**Task instructions**. Nothing is to be altered; the data must be repeated exactly.
(Supplied material begins)
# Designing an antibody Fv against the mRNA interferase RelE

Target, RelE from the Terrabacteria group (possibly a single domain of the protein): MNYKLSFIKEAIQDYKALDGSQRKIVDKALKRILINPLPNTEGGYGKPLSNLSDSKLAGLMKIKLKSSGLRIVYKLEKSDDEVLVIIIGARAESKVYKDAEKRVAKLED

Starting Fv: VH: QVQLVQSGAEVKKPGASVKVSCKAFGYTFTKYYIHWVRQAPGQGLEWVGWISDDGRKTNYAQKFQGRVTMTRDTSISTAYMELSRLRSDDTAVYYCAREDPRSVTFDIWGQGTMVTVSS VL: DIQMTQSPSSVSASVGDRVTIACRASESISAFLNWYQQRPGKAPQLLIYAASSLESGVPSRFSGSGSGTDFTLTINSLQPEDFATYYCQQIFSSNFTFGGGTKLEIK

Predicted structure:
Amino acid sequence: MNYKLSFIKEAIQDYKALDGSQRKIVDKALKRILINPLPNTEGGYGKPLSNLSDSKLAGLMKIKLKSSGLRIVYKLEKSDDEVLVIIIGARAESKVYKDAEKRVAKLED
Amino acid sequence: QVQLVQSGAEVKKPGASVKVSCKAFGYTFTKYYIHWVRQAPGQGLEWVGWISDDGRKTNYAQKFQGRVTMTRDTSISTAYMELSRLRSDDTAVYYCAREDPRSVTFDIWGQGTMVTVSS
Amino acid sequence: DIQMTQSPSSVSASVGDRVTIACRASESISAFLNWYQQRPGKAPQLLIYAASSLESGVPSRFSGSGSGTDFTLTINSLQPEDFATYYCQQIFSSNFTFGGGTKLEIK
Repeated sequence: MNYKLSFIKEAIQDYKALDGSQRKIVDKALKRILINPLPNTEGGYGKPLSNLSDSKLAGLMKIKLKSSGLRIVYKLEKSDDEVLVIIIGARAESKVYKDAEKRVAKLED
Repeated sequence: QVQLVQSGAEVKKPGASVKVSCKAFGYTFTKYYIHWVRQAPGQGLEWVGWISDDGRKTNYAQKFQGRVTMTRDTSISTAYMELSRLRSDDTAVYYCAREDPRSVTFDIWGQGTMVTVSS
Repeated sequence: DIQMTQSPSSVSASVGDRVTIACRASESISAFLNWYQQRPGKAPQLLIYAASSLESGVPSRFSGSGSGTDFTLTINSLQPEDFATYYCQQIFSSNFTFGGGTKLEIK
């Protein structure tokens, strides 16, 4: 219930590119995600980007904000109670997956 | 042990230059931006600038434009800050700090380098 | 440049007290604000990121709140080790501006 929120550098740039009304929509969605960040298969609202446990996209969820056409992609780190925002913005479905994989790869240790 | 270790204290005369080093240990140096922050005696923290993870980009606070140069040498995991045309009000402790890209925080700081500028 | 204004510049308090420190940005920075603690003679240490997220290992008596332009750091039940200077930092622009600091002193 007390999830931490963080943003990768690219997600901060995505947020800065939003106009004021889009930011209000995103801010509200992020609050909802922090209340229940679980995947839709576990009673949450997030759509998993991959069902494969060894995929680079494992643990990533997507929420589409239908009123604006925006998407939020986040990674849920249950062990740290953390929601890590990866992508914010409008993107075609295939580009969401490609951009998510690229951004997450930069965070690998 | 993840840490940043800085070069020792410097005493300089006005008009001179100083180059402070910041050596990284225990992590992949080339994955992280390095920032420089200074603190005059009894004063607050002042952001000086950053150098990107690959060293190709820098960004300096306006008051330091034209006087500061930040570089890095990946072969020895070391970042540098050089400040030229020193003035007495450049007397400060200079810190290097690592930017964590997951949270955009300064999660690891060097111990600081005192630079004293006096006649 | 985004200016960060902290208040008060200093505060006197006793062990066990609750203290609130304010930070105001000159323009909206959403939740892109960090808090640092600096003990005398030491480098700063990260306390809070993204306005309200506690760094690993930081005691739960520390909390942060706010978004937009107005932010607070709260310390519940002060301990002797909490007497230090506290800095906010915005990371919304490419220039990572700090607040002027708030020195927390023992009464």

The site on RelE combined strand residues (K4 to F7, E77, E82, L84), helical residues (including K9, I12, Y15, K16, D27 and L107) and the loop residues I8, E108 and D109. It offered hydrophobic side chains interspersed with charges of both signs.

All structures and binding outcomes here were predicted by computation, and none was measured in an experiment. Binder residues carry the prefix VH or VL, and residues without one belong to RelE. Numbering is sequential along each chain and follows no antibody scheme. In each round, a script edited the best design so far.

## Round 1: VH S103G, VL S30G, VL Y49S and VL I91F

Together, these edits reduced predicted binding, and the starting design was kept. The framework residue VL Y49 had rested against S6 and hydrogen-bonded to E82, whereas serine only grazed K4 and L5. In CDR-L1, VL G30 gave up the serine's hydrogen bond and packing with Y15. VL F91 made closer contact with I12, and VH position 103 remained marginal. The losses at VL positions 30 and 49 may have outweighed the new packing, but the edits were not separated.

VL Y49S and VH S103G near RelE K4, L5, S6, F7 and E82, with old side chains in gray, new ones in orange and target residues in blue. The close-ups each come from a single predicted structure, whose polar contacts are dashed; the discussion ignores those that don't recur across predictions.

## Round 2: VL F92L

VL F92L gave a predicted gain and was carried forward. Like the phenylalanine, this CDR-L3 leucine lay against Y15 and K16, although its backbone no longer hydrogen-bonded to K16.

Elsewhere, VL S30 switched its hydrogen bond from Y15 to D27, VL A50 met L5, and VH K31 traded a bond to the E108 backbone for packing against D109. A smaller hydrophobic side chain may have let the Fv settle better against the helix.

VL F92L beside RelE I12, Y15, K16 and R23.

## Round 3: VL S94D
(Supplied material ends)
**Result of the task**.
# Designing an antibody Fv against the mRNA interferase RelE

Target, RelE from the Terrabacteria group (possibly a single domain of the protein): MNYKLSFIKEAIQDYKALDGSQRKIVDKALKRILINPLPNTEGGYGKPLSNLSDSKLAGLMKIKLKSSGLRIVYKLEKSDDEVLVIIIGARAESKVYKDAEKRVAKLED

Starting Fv: VH: QVQLVQSGAEVKKPGASVKVSCKAFGYTFTKYYIHWVRQAPGQGLEWVGWISDDGRKTNYAQKFQGRVTMTRDTSISTAYMELSRLRSDDTAVYYCAREDPRSVTFDIWGQGTMVTVSS VL: DIQMTQSPSSVSASVGDRVTIACRASESISAFLNWYQQRPGKAPQLLIYAASSLESGVPSRFSGSGSGTDFTLTINSLQPEDFATYYCQQIFSSNFTFGGGTKLEIK

Predicted structure:
Amino acid sequence: MNYKLSFIKEAIQDYKALDGSQRKIVDKALKRILINPLPNTEGGYGKPLSNLSDSKLAGLMKIKLKSSGLRIVYKLEKSDDEVLVIIIGARAESKVYKDAEKRVAKLED
Amino acid sequence: QVQLVQSGAEVKKPGASVKVSCKAFGYTFTKYYIHWVRQAPGQGLEWVGWISDDGRKTNYAQKFQGRVTMTRDTSISTAYMELSRLRSDDTAVYYCAREDPRSVTFDIWGQGTMVTVSS
Amino acid sequence: DIQMTQSPSSVSASVGDRVTIACRASESISAFLNWYQQRPGKAPQLLIYAASSLESGVPSRFSGSGSGTDFTLTINSLQPEDFATYYCQQIFSSNFTFGGGTKLEIK
Repeated sequence: MNYKLSFIKEAIQDYKALDGSQRKIVDKALKRILINPLPNTEGGYGKPLSNLSDSKLAGLMKIKLKSSGLRIVYKLEKSDDEVLVIIIGARAESKVYKDAEKRVAKLED
Repeated sequence: QVQLVQSGAEVKKPGASVKVSCKAFGYTFTKYYIHWVRQAPGQGLEWVGWISDDGRKTNYAQKFQGRVTMTRDTSISTAYMELSRLRSDDTAVYYCAREDPRSVTFDIWGQGTMVTVSS
Repeated sequence: DIQMTQSPSSVSASVGDRVTIACRASESISAFLNWYQQRPGKAPQLLIYAASSLESGVPSRFSGSGSGTDFTLTINSLQPEDFATYYCQQIFSSNFTFGGGTKLEIK
């Protein structure tokens, strides 16, 4: 219930590119995600980007904000109670997956 | 042990230059931006600038434009800050700090380098 | 440049007290604000990121709140080790501006 929120550098740039009304929509969605960040298969609202446990996209969820056409992609780190925002913005479905994989790869240790 | 270790204290005369080093240990140096922050005696923290993870980009606070140069040498995991045309009000402790890209925080700081500028 | 204004510049308090420190940005920075603690003679240490997220290992008596332009750091039940200077930092622009600091002193 007390999830931490963080943003990768690219997600901060995505947020800065939003106009004021889009930011209000995103801010509200992020609050909802922090209340229940679980995947839709576990009673949450997030759509998993991959069902494969060894995929680079494992643990990533997507929420589409239908009123604006925006998407939020986040990674849920249950062990740290953390929601890590990866992508914010409008993107075609295939580009969401490609951009998510690229951004997450930069965070690998 | 993840840490940043800085070069020792410097005493300089006005008009001179100083180059402070910041050596990284225990992590992949080339994955992280390095920032420089200074603190005059009894004063607050002042952001000086950053150098990107690959060293190709820098960004300096306006008051330091034209006087500061930040570089890095990946072969020895070391970042540098050089400040030229020193003035007495450049007397400060200079810190290097690592930017964590997951949270955009300064999660690891060097111990600081005192630079004293006096006649 | 985004200016960060902290208040008060200093505060006197006793062990066990609750203290609130304010930070105001000159323009909206959403939740892109960090808090640092600096003990005398030491480098700063990260306390809070993204306005309200506690760094690993930081005691739960520390909390942060706010978004937009107005932010607070709260310390519940002060301990002797909490007497230090506290800095906010915005990371919304490419220039990572700090607040002027708030020195927390023992009464």

The site on RelE combined strand residues (K4 to F7, E77, E82, L84), helical residues (including K9, I12, Y15, K16, D27 and L107) and the loop residues I8, E108 and D109. It offered hydrophobic side chains interspersed with charges of both signs.

All structures and binding outcomes here were predicted by computation, and none was measured in an experiment. Binder residues carry the prefix VH or VL, and residues without one belong to RelE. Numbering is sequential along each chain and follows no antibody scheme. In each round, a script edited the best design so far.

## Round 1: VH S103G, VL S30G, VL Y49S and VL I91F

Together, these edits reduced predicted binding, and the starting design was kept. The framework residue VL Y49 had rested against S6 and hydrogen-bonded to E82, whereas serine only grazed K4 and L5. In CDR-L1, VL G30 gave up the serine's hydrogen bond and packing with Y15. VL F91 made closer contact with I12, and VH position 103 remained marginal. The losses at VL positions 30 and 49 may have outweighed the new packing, but the edits were not separated.

VL Y49S and VH S103G near RelE K4, L5, S6, F7 and E82, with old side chains in gray, new ones in orange and target residues in blue. The close-ups each come from a single predicted structure, whose polar contacts are dashed; the discussion ignores those that don't recur across predictions.

## Round 2: VL F92L

VL F92L gave a predicted gain and was carried forward. Like the phenylalanine, this CDR-L3 leucine lay against Y15 and K16, although its backbone no longer hydrogen-bonded to K16.

Elsewhere, VL S30 switched its hydrogen bond from Y15 to D27, VL A50 met L5, and VH K31 traded a bond to the E108 backbone for packing against D109. A smaller hydrophobic side chain may have let the Fv settle better against the helix.

VL F92L beside RelE I12, Y15, K16 and R23.

## Round 3: VL S94D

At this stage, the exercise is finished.